Assignment:
Having located "Designer: Binder Trp58", write out its line and the remaining lines of the material exactly, the last one included, but not the pictures.

(Materials provided begins)

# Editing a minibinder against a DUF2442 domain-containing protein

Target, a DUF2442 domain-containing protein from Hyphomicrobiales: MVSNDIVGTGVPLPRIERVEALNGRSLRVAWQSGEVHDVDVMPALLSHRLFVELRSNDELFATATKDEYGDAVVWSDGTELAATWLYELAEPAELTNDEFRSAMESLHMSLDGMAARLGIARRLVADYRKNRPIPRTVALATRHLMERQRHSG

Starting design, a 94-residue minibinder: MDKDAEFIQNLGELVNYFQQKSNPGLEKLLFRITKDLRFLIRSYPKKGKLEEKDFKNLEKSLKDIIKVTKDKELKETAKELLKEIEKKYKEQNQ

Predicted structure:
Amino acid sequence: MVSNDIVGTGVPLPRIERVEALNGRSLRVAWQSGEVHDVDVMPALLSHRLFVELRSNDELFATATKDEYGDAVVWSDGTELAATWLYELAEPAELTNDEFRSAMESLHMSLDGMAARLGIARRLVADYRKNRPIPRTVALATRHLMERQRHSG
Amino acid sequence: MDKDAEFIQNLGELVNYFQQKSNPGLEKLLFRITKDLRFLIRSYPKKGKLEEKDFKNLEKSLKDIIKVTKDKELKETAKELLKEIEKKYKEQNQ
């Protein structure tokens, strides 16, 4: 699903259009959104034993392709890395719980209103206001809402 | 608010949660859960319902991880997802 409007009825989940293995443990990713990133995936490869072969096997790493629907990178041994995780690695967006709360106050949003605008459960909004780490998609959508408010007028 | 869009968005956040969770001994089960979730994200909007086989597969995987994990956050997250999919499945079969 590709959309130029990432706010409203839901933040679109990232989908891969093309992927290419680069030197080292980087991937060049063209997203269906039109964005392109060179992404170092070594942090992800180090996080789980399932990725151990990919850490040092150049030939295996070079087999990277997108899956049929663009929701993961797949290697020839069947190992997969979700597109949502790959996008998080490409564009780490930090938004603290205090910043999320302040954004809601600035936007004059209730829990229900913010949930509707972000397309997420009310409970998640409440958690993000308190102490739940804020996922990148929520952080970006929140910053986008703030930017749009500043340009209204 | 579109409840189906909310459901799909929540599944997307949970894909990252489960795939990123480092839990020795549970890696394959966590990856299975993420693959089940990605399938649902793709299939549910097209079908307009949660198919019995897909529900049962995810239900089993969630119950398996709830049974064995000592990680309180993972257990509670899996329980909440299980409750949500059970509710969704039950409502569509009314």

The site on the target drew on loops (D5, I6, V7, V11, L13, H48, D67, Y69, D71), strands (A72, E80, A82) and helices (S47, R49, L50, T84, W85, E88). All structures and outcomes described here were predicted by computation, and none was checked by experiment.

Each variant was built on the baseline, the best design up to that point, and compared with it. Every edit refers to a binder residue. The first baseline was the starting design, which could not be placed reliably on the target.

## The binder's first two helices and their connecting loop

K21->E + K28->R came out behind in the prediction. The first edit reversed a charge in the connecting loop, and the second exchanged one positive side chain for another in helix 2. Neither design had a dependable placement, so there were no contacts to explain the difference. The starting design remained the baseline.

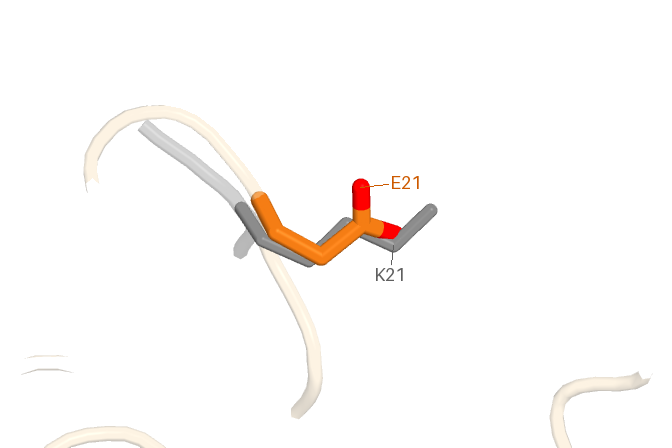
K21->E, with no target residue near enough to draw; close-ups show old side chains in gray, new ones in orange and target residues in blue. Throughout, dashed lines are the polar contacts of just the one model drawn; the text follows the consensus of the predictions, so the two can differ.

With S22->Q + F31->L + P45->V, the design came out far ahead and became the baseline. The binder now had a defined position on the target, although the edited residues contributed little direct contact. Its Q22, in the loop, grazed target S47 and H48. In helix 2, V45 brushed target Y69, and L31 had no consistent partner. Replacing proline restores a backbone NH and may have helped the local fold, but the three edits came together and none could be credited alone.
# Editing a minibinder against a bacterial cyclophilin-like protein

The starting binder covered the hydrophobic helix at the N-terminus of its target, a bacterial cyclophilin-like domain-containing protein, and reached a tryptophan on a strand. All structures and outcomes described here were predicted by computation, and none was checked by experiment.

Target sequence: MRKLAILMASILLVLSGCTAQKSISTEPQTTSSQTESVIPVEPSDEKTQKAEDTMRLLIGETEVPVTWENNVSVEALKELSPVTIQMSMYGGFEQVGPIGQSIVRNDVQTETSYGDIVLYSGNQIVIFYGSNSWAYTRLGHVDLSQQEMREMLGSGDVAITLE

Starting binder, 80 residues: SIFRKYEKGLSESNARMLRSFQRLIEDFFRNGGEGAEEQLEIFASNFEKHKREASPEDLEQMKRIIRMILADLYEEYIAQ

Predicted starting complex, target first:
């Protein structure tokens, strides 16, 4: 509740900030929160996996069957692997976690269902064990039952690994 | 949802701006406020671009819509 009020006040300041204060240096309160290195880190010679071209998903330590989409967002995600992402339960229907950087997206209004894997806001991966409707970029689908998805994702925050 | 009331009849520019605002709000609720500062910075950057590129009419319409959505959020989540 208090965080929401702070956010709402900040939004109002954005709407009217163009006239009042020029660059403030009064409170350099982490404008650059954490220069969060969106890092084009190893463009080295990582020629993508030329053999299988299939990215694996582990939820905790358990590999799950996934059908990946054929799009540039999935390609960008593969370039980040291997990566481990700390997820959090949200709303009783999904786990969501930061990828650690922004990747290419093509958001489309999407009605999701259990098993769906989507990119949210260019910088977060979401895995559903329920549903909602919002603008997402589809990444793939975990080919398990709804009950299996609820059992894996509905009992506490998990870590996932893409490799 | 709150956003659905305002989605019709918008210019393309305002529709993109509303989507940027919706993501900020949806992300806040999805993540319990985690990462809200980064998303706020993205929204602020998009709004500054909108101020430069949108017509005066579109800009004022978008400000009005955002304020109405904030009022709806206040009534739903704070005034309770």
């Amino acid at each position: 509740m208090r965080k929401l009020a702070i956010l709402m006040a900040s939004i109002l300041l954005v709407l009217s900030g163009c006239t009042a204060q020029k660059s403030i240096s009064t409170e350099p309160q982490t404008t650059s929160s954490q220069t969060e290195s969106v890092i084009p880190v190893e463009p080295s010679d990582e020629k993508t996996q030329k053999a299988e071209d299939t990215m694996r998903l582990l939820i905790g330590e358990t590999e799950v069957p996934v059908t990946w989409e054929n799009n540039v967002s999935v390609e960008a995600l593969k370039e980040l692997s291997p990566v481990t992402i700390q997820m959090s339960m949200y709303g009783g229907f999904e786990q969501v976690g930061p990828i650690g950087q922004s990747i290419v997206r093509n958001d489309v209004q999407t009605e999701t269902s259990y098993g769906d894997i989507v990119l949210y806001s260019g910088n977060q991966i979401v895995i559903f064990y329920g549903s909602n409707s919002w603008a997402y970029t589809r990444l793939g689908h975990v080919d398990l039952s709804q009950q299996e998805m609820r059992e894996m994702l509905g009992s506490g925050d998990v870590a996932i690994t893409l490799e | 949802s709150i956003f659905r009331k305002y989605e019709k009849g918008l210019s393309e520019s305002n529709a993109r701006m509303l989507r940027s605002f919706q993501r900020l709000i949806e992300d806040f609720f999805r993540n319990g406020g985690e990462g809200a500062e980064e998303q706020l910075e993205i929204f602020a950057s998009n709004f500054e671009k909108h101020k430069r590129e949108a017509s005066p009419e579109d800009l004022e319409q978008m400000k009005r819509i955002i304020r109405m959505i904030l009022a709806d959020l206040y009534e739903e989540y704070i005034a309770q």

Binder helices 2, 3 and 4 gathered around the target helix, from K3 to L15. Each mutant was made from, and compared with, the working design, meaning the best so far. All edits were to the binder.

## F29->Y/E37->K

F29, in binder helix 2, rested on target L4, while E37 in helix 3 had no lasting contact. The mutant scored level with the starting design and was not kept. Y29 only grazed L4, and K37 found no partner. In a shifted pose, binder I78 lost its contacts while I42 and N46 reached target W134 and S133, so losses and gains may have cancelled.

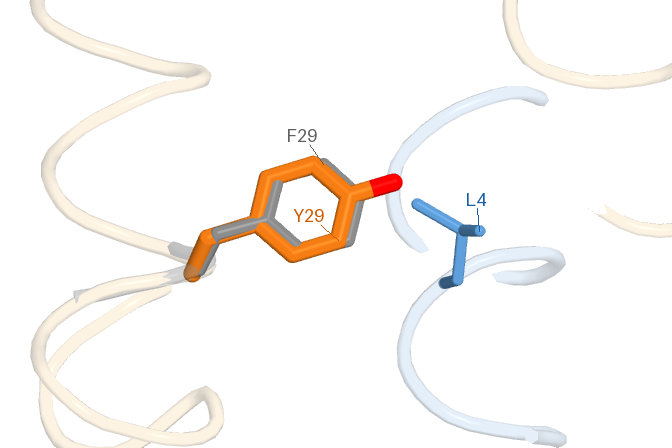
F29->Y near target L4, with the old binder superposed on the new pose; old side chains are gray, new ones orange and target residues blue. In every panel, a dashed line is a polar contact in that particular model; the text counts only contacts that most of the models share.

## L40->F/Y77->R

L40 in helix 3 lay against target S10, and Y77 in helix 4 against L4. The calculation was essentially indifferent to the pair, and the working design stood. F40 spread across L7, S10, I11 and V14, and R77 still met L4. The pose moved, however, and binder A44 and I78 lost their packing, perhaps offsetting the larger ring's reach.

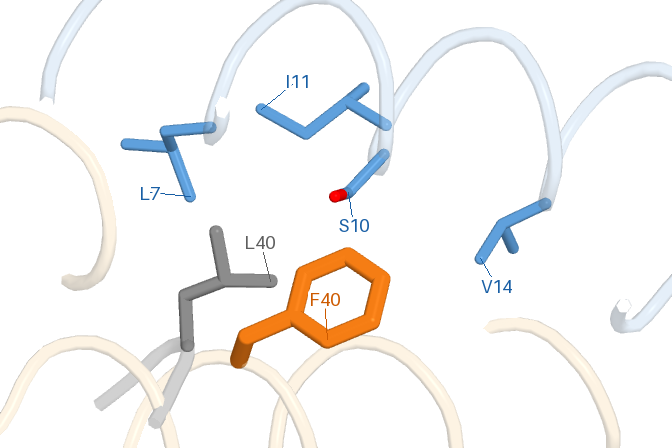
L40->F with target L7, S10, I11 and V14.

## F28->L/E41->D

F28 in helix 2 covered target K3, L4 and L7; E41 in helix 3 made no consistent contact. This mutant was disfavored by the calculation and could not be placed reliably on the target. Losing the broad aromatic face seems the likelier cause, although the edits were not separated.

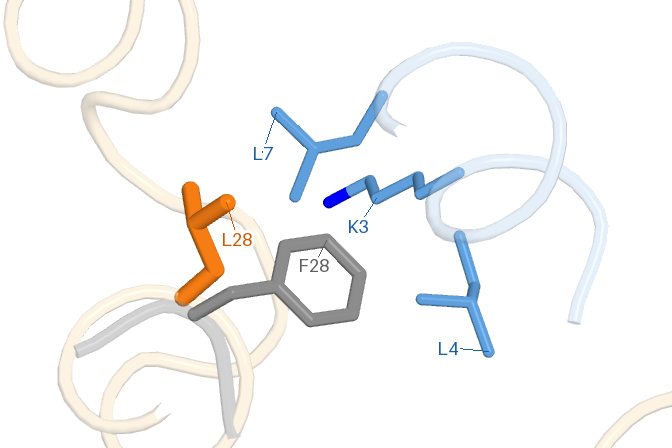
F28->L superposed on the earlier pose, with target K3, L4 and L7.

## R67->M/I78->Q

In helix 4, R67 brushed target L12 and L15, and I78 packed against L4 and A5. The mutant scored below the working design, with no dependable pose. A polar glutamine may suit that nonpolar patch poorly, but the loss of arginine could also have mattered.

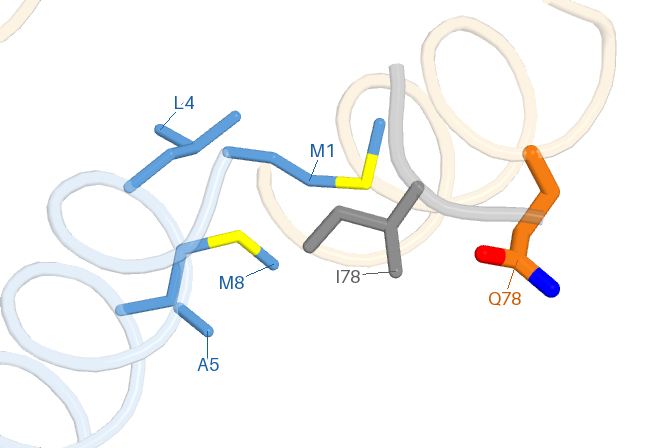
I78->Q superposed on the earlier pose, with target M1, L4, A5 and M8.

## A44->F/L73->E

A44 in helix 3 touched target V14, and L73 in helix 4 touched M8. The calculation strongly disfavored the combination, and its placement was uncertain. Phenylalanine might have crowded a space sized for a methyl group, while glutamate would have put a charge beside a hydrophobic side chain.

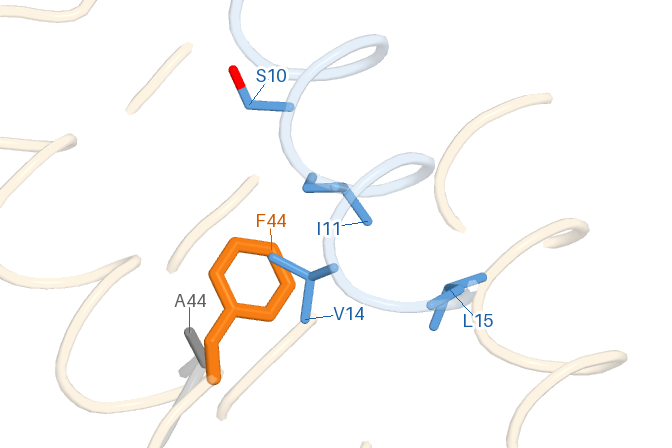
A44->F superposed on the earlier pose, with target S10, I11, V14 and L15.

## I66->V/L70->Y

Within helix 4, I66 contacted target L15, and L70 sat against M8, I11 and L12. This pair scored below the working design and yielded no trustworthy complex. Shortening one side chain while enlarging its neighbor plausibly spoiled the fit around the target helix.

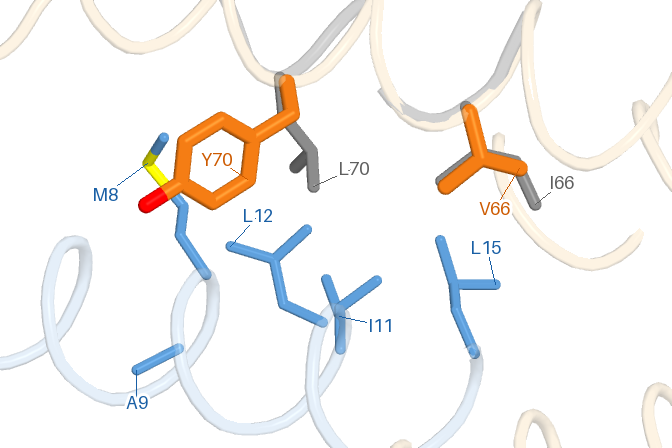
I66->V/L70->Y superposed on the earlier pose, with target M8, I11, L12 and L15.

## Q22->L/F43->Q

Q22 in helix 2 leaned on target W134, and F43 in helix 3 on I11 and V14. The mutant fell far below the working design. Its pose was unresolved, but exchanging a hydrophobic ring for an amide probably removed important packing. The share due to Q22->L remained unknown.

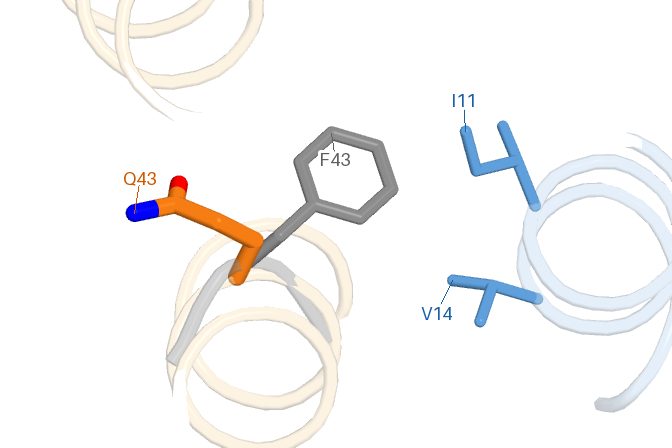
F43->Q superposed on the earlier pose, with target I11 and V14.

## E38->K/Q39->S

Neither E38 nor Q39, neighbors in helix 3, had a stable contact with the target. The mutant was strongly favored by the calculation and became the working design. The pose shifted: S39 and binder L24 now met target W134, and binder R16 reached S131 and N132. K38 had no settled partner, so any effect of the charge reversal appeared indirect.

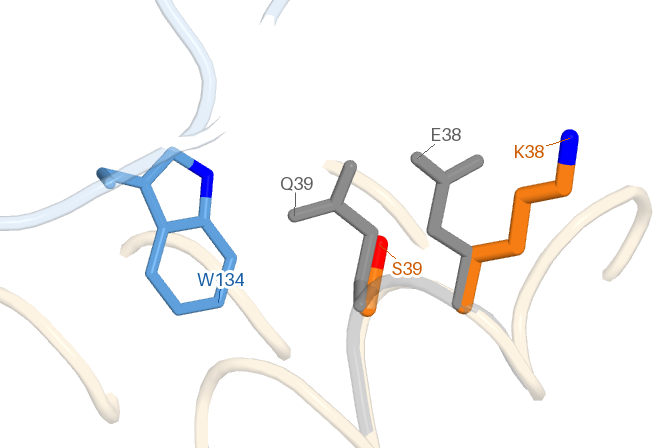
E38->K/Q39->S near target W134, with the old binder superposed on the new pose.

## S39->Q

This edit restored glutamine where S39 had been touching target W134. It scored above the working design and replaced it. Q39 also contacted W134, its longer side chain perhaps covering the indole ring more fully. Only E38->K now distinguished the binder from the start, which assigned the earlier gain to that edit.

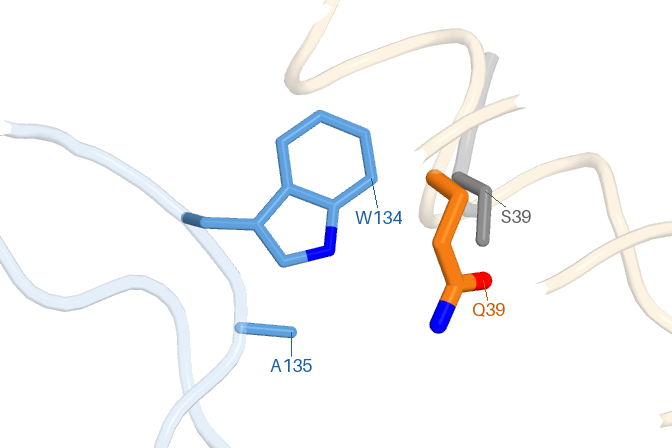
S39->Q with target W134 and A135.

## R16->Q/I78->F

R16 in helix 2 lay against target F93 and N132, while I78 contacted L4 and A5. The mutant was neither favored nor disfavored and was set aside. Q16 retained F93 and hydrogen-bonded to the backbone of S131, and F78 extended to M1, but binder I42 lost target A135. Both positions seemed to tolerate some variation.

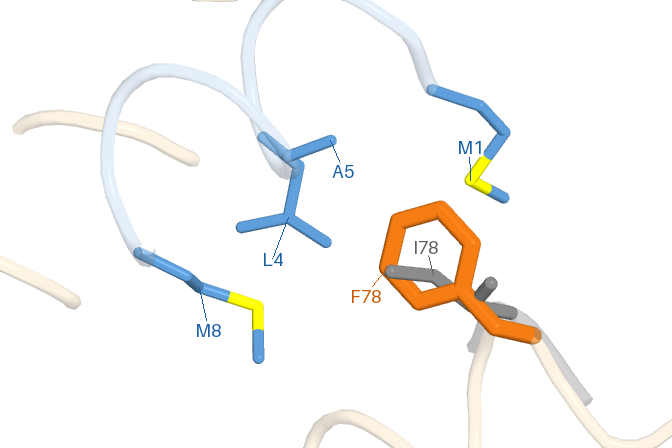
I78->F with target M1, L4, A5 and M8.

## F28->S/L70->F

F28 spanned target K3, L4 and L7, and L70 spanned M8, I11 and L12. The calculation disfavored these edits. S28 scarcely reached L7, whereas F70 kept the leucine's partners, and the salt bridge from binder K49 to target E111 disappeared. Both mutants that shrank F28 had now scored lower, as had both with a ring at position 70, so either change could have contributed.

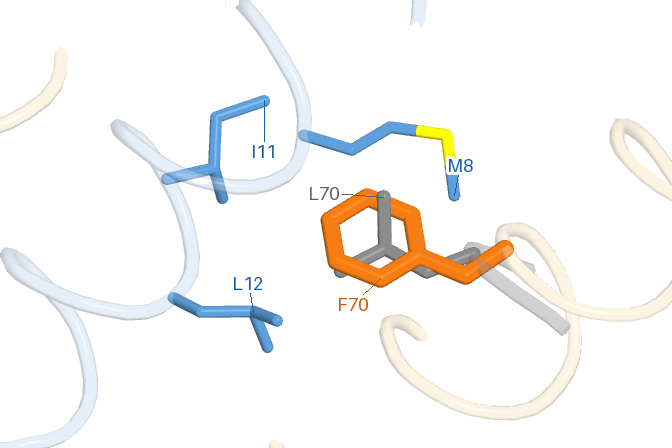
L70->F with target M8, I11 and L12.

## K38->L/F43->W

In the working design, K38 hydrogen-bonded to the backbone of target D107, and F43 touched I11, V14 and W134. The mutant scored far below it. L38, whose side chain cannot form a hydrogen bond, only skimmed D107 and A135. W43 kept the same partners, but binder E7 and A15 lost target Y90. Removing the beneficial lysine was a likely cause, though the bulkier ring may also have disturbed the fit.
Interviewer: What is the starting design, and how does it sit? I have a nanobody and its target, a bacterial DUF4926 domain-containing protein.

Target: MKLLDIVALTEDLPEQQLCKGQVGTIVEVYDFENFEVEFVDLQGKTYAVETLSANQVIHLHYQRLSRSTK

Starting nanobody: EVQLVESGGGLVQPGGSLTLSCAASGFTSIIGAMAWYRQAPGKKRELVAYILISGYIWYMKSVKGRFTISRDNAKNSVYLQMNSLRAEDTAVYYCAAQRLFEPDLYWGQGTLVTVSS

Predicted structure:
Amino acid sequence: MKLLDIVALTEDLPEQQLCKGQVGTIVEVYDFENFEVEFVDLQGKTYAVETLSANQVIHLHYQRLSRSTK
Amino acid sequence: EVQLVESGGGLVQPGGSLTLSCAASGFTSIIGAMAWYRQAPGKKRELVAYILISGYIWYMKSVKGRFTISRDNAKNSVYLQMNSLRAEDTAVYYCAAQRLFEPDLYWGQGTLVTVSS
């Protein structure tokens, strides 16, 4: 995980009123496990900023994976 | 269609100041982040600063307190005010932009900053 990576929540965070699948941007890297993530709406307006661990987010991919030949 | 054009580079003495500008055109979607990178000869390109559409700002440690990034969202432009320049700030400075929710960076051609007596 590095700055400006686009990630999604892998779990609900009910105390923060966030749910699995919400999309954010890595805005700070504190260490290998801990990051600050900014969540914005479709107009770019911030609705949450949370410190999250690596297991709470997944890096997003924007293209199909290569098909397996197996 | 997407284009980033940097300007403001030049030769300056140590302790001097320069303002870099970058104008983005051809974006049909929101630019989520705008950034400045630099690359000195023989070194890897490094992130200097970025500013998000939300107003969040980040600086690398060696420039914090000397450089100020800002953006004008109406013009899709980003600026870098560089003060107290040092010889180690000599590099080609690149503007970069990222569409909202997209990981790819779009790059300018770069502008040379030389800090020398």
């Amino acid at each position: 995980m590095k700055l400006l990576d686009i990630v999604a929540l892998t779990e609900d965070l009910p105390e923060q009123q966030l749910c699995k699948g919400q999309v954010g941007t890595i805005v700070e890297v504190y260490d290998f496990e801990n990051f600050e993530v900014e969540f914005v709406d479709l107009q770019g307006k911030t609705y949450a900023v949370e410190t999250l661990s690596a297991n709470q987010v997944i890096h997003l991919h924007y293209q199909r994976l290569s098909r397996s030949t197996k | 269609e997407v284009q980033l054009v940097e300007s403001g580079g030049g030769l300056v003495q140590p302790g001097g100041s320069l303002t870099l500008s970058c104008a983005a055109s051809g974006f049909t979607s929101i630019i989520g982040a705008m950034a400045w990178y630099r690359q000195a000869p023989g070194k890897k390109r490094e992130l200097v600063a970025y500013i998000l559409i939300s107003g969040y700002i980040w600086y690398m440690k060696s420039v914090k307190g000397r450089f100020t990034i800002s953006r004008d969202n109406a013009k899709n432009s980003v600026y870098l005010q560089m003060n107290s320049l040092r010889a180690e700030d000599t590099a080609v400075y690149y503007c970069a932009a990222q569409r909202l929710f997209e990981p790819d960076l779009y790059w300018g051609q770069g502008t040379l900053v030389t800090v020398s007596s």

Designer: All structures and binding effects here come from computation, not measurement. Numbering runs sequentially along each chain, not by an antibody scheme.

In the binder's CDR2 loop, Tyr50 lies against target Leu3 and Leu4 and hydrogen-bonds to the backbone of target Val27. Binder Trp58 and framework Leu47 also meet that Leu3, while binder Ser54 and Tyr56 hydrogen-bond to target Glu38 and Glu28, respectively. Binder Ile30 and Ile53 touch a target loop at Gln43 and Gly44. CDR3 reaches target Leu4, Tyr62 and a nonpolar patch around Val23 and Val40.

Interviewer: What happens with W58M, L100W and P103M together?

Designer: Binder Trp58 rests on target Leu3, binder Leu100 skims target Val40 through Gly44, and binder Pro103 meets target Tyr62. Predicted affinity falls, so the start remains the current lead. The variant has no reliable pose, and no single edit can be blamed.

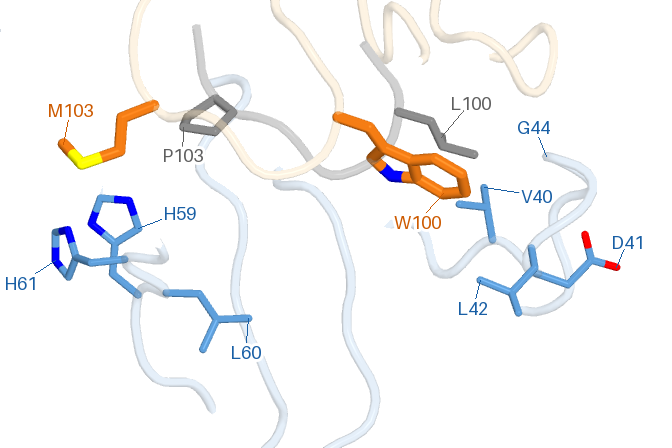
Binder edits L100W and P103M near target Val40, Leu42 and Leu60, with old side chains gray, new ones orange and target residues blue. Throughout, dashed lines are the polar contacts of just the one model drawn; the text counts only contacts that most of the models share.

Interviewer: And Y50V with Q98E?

(Materials provided ends)

Solved exercise:
Designer: Binder Trp58 rests on target Leu3, binder Leu100 skims target Val40 through Gly44, and binder Pro103 meets target Tyr62. Predicted affinity falls, so the start remains the current lead. The variant has no reliable pose, and no single edit can be blamed.

Binder edits L100W and P103M near target Val40, Leu42 and Leu60, with old side chains gray, new ones orange and target residues blue. Throughout, dashed lines are the polar contacts of just the one model drawn; the text counts only contacts that most of the models share.

Interviewer: And Y50V with Q98E?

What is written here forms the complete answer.